Extracted records Start Marker

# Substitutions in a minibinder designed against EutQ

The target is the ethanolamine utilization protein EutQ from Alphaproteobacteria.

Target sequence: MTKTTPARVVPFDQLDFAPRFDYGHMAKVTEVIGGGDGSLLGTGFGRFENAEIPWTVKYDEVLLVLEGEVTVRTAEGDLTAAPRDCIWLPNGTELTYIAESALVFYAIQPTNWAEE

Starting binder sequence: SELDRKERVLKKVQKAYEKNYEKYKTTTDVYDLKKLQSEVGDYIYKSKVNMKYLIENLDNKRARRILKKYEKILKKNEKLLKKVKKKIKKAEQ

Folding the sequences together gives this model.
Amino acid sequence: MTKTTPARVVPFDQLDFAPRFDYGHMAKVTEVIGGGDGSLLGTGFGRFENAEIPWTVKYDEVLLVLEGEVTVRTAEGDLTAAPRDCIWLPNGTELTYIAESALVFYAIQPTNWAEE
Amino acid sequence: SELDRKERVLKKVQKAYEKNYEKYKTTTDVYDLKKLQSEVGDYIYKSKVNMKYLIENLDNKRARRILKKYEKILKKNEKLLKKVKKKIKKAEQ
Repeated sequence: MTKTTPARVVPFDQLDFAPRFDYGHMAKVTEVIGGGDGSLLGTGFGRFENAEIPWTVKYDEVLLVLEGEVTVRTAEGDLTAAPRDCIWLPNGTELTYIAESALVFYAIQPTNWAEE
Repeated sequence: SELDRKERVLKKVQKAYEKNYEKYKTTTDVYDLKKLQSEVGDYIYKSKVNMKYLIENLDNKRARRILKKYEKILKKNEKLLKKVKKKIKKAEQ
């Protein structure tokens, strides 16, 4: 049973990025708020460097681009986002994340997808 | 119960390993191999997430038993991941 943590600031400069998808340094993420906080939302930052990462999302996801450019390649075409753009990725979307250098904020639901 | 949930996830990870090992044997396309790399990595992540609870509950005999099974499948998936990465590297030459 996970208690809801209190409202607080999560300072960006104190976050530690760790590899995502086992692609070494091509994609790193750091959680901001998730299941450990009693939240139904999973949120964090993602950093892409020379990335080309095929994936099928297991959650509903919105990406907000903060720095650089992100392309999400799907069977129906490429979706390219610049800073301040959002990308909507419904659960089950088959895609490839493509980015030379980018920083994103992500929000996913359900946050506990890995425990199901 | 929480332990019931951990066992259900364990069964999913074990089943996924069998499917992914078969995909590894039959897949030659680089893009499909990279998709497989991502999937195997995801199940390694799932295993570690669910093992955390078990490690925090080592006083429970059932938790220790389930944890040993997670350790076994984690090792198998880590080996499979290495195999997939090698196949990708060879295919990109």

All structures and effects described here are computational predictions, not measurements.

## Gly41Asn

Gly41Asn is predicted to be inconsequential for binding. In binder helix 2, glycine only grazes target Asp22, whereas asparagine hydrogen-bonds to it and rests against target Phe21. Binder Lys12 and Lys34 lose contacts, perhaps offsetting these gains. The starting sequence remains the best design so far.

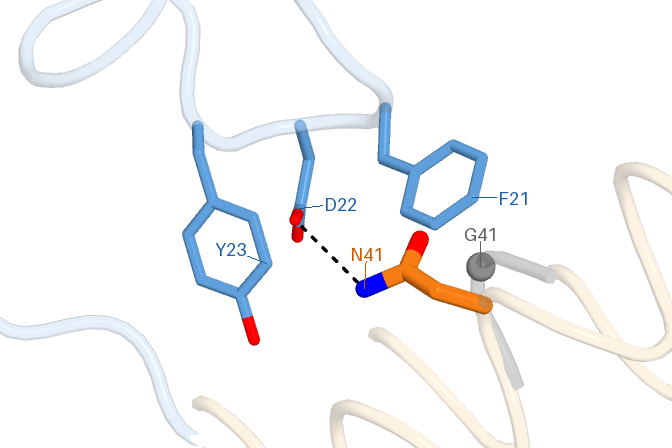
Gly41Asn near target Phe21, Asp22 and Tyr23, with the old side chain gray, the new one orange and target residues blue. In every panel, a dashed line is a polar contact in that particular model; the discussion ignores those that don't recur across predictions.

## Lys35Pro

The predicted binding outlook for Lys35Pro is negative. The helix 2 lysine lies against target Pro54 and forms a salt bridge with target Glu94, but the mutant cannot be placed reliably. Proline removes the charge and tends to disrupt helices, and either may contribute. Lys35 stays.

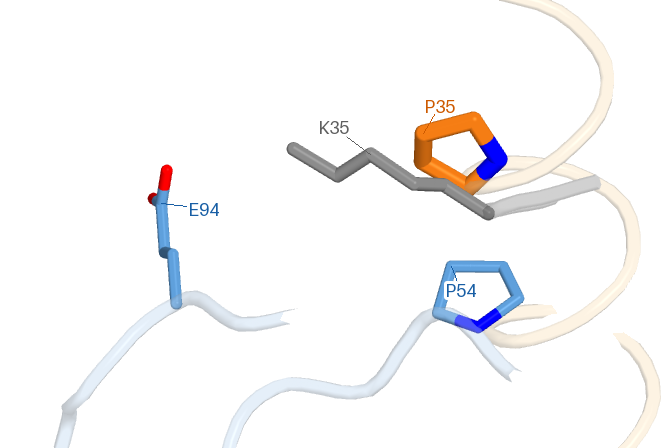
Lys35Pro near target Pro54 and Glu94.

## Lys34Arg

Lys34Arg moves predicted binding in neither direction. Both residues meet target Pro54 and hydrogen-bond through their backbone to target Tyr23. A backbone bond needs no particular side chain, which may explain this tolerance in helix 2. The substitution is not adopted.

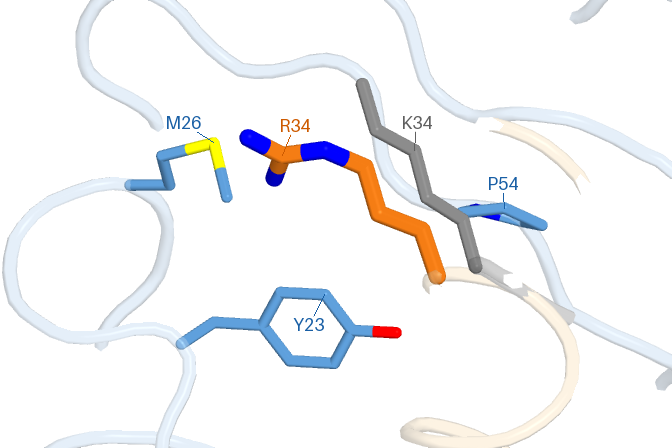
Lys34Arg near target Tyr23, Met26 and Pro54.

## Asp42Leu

Extracted records End Marker

Copy each line in the entries above where the word "MTKTTPARVVPFDQLDFAPRFDYGHMAKVTEVIGGGDGSLLGTGFGRFENAEIPWTVKYDEVLLVLEGEVTVRTAEGDLTAAPRDCIWLPNGTELTYIAESALVFYAIQPTNWAEE" shows up.

> _Written response_:
Target sequence: MTKTTPARVVPFDQLDFAPRFDYGHMAKVTEVIGGGDGSLLGTGFGRFENAEIPWTVKYDEVLLVLEGEVTVRTAEGDLTAAPRDCIWLPNGTELTYIAESALVFYAIQPTNWAEE
Amino acid sequence: MTKTTPARVVPFDQLDFAPRFDYGHMAKVTEVIGGGDGSLLGTGFGRFENAEIPWTVKYDEVLLVLEGEVTVRTAEGDLTAAPRDCIWLPNGTELTYIAESALVFYAIQPTNWAEE
Repeated sequence: MTKTTPARVVPFDQLDFAPRFDYGHMAKVTEVIGGGDGSLLGTGFGRFENAEIPWTVKYDEVLLVLEGEVTVRTAEGDLTAAPRDCIWLPNGTELTYIAESALVFYAIQPTNWAEE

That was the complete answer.